Wednesday, October 1, 2008

Where are the clones?

Do you ever have those times when you honest to gosh wish you could divide yourself into about six different people? One to tidy up the house, one to can some fruit, one to get a little cardio vascular exercise, one to show clients around the county for hours, one to write some entertaining and profound words for your posterity, and one to take a loooong shower and use up all the hot water? I've had several days where I feel like some kind of wind up hummingbird flitting from one project or obligation to another. Almost makes me want to believe in cloning.

What do you think? If you pushed your clone off the top of a skyscraper, woud it be: a)murder; b)suicide: c)making an obscene clone fall? Just wondering...

I digress. My pal, Lin seems to thrive on having a zillion things to do. I'm learning to like a slower pace. I'm really beginning to guard my time with ferocity. I just don't seem to be as willing to serve on committees and volunteer for as many town functions as I used to. I want more time to spend wandering the aisles of my own mind. I've become a fan of puttering, frittering, trifling, dallying, and dawdling.

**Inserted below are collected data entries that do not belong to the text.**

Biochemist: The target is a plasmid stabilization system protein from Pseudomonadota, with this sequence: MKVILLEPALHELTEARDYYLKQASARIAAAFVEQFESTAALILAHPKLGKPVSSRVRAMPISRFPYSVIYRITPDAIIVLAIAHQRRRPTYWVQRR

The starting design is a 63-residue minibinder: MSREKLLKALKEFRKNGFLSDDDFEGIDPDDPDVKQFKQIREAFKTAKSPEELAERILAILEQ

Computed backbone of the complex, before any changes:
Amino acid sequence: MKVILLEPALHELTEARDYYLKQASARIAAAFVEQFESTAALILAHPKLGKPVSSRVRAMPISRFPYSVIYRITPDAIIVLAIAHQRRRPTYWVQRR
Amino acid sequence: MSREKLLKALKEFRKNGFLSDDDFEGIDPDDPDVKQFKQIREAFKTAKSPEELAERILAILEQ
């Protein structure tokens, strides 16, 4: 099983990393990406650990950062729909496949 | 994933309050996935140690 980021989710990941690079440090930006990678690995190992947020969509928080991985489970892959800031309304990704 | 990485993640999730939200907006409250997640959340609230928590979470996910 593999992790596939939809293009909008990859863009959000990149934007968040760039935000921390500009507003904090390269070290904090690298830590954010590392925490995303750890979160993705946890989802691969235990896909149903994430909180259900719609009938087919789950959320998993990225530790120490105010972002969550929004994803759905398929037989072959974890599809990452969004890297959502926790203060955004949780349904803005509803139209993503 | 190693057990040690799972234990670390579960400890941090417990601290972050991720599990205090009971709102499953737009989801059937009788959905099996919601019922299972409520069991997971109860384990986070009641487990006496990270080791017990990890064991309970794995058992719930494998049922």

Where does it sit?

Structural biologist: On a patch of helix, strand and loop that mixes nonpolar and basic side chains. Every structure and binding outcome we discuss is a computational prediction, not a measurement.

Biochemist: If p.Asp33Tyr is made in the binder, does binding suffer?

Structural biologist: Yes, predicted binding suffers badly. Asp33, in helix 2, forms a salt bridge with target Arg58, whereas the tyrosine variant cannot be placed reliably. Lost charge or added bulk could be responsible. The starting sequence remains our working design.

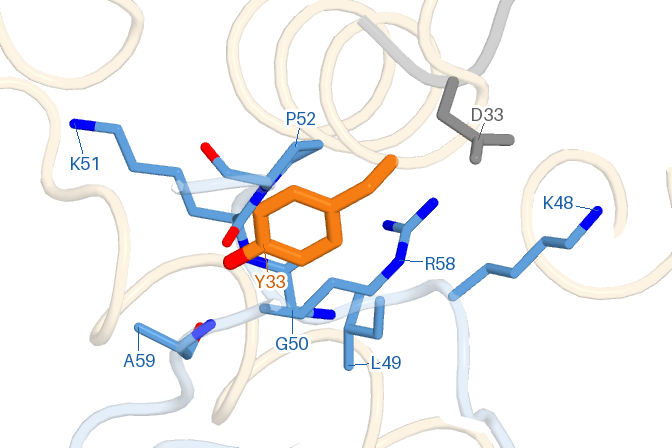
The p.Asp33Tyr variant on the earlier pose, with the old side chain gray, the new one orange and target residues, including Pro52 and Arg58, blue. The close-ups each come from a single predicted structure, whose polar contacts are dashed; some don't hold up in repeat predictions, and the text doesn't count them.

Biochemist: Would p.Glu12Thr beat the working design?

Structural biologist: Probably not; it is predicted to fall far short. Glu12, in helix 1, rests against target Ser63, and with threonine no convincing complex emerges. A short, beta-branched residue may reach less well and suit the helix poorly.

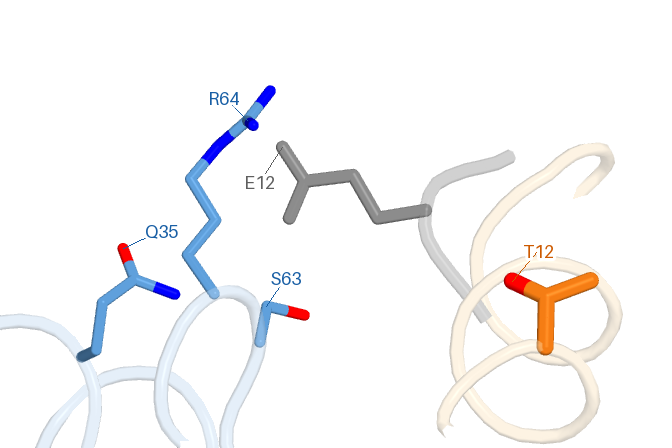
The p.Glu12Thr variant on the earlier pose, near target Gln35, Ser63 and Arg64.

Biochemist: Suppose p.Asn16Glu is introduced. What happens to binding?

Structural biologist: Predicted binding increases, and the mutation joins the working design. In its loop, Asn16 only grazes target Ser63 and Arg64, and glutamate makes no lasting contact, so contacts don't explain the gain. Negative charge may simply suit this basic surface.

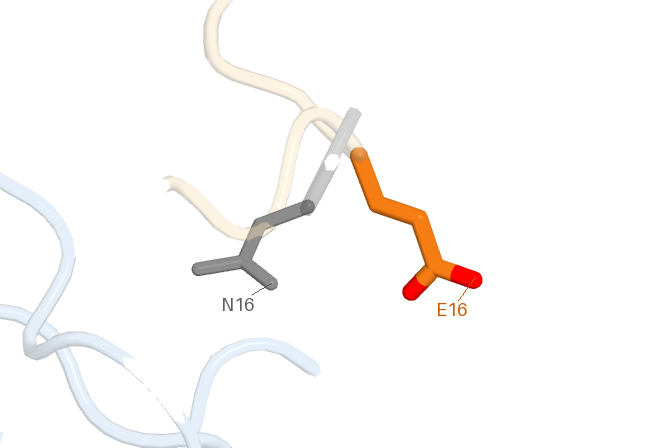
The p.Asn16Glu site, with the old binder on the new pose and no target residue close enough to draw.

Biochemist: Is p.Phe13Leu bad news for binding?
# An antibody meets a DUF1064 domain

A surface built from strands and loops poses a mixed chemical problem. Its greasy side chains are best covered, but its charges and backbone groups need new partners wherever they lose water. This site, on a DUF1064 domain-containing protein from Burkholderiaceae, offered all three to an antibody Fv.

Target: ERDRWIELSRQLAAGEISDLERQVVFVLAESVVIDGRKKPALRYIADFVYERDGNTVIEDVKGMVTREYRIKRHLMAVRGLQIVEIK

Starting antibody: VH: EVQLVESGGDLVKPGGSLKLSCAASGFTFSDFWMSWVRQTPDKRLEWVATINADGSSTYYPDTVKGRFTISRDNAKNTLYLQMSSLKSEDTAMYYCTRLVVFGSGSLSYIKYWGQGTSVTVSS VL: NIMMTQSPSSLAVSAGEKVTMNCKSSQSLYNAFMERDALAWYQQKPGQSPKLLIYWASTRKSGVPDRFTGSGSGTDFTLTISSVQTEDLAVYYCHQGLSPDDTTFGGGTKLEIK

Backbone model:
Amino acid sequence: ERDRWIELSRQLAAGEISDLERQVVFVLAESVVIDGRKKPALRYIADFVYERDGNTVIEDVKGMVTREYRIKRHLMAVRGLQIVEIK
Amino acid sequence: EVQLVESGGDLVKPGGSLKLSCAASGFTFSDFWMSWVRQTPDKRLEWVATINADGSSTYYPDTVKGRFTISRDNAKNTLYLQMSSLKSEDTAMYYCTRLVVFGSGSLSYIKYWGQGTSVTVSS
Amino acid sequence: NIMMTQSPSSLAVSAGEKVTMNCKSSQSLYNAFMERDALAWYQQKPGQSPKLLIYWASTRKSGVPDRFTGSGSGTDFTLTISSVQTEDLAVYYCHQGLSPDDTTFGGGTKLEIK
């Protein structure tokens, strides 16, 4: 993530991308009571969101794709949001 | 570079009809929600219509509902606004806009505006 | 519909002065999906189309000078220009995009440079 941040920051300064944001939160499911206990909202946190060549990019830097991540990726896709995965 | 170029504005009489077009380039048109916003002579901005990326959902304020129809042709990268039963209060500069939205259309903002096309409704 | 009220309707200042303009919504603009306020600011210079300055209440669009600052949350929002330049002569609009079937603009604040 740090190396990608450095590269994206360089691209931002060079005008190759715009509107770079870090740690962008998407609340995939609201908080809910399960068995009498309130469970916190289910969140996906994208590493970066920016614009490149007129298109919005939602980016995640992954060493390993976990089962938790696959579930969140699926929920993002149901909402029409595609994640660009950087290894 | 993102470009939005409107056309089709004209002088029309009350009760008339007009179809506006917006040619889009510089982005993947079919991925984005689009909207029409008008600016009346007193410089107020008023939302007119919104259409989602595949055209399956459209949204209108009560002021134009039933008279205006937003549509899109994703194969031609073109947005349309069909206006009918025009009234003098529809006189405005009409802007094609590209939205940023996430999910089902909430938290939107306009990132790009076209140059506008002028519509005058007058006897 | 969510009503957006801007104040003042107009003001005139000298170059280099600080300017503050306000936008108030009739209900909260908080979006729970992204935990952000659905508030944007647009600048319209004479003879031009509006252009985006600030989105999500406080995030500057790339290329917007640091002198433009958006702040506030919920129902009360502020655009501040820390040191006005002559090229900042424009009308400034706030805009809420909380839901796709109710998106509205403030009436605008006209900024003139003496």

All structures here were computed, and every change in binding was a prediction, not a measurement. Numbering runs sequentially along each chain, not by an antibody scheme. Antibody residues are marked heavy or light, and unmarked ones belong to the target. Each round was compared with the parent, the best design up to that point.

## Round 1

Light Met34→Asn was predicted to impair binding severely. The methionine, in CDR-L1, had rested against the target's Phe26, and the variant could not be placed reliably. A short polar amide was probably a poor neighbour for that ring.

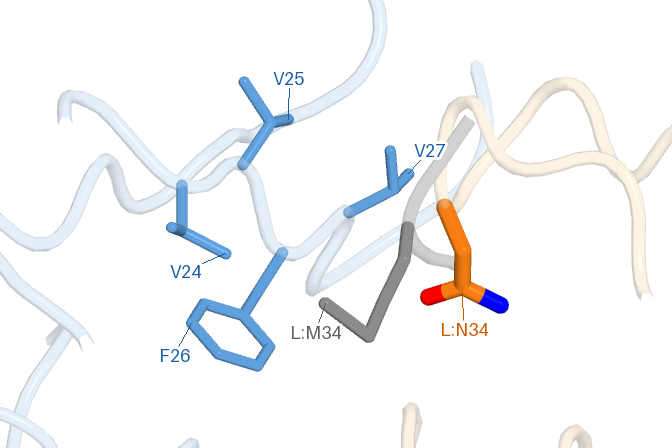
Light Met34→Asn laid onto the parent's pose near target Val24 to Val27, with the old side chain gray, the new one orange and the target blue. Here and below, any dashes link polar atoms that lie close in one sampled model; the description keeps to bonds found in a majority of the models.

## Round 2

Some days, I find the interruptions of making beds, doing the laundry, putting up peaches, taking clients from one home to another, shopping for groceries, etc to be an enormous infringement on my time. But, it all needs to be done. Someone bring in the clones.

9 comments:

Linda Reeder said...

yes, yes, yes! I love the line "wandering the ailes of my mind"! That's what I like to do best, besides reading or listening to or watching something that stimulates my mind.
I find that I have to guard against slowing down too much, because then it's hard to get going again. Right this minute I'm fighting physical lethargy to get up and get busy. My mind, however, is very happy mulling over the lastest Newsweek articles.

Linda Reeder said...

Hm-m-m. Interesting typos in that last comment of mine. Maybe my mind needs a break.

Great Grandma Lin said...

well this is Lin...I carefully choose what I want to be involved in and have gotten very good at saying "no" to extra projects I don't want to pursue. I also take a 2 hr. nap every afternoon to get energy to make it through the second half of my day. so I am not the energizer bunny. I'm focused on writing and teaching about writing plus genealogy with family visits being very important. And communicating with friends like you necessary for my well being. Thanks for being there.

Mare said...

I want to spend time wandering the aisles of my mind. I love, love, love the way you put that!
And 'send in the clones!' Can I steal that phrase?
I do 'selective abandonment' on a regular basis. Pick a couple of things to let go for a bit.
Life is short.

Chandi said...

Hee hee hee HA ha ha ha....... you're funny! There are days that I would certainly sign up for that. Atleast if I got to be in charge of all the clones. What if they started taking things over? What if they became evil like you see in movies. Well, maybe YOU don't see in movies, but I have seen in movies. Hmmmmmmmm...

Jo, a retired teacher said...

Caryn, that "obscene clone fall" made me laugh out loud...here all by myself. If you made that up, I am in even greater awe of your wit.

Rambling Woods said...

My clone should be a healthy clone to do all the things I dream of doing. My clone would be a very outspoken person who manages to get to know people standing in line at a grocery store. The clone would have to cuss at bit, laugh a lot and gee, could I have one that could can? I would like to learn how to quilt too. I spend much too time in the aisles of my mind.

I read an article that explains that when a woman's brain experiences a decrease in estrogen that it causes some drop in our maternal feelings so that we can let go of our children. We also become more introspective. So it's Mother Nature too girls...

dellgirl said...

I'm more inclined to "like a slower pace" also. I work very hard to "guard my time" as others (family in particular) have had a monopoly on it for so long. Back then, I gave it willingly. But now I want most of it for myself. Selfish? Maybe, but that's just how it is. The kids are good at respecting that, good for them.

SandyCarlson said...

Ah, yes, send in the clones--and have one of them bring along a pot of coffee. I am finding that things that were once important as all get out are utterly unimportant the busier I get with my job. And that's a cool thing. Because the tasks themselves are assuming their rightful place at the bottom of the list.

If there are no clones, I'll take a Merry Maid, all the same!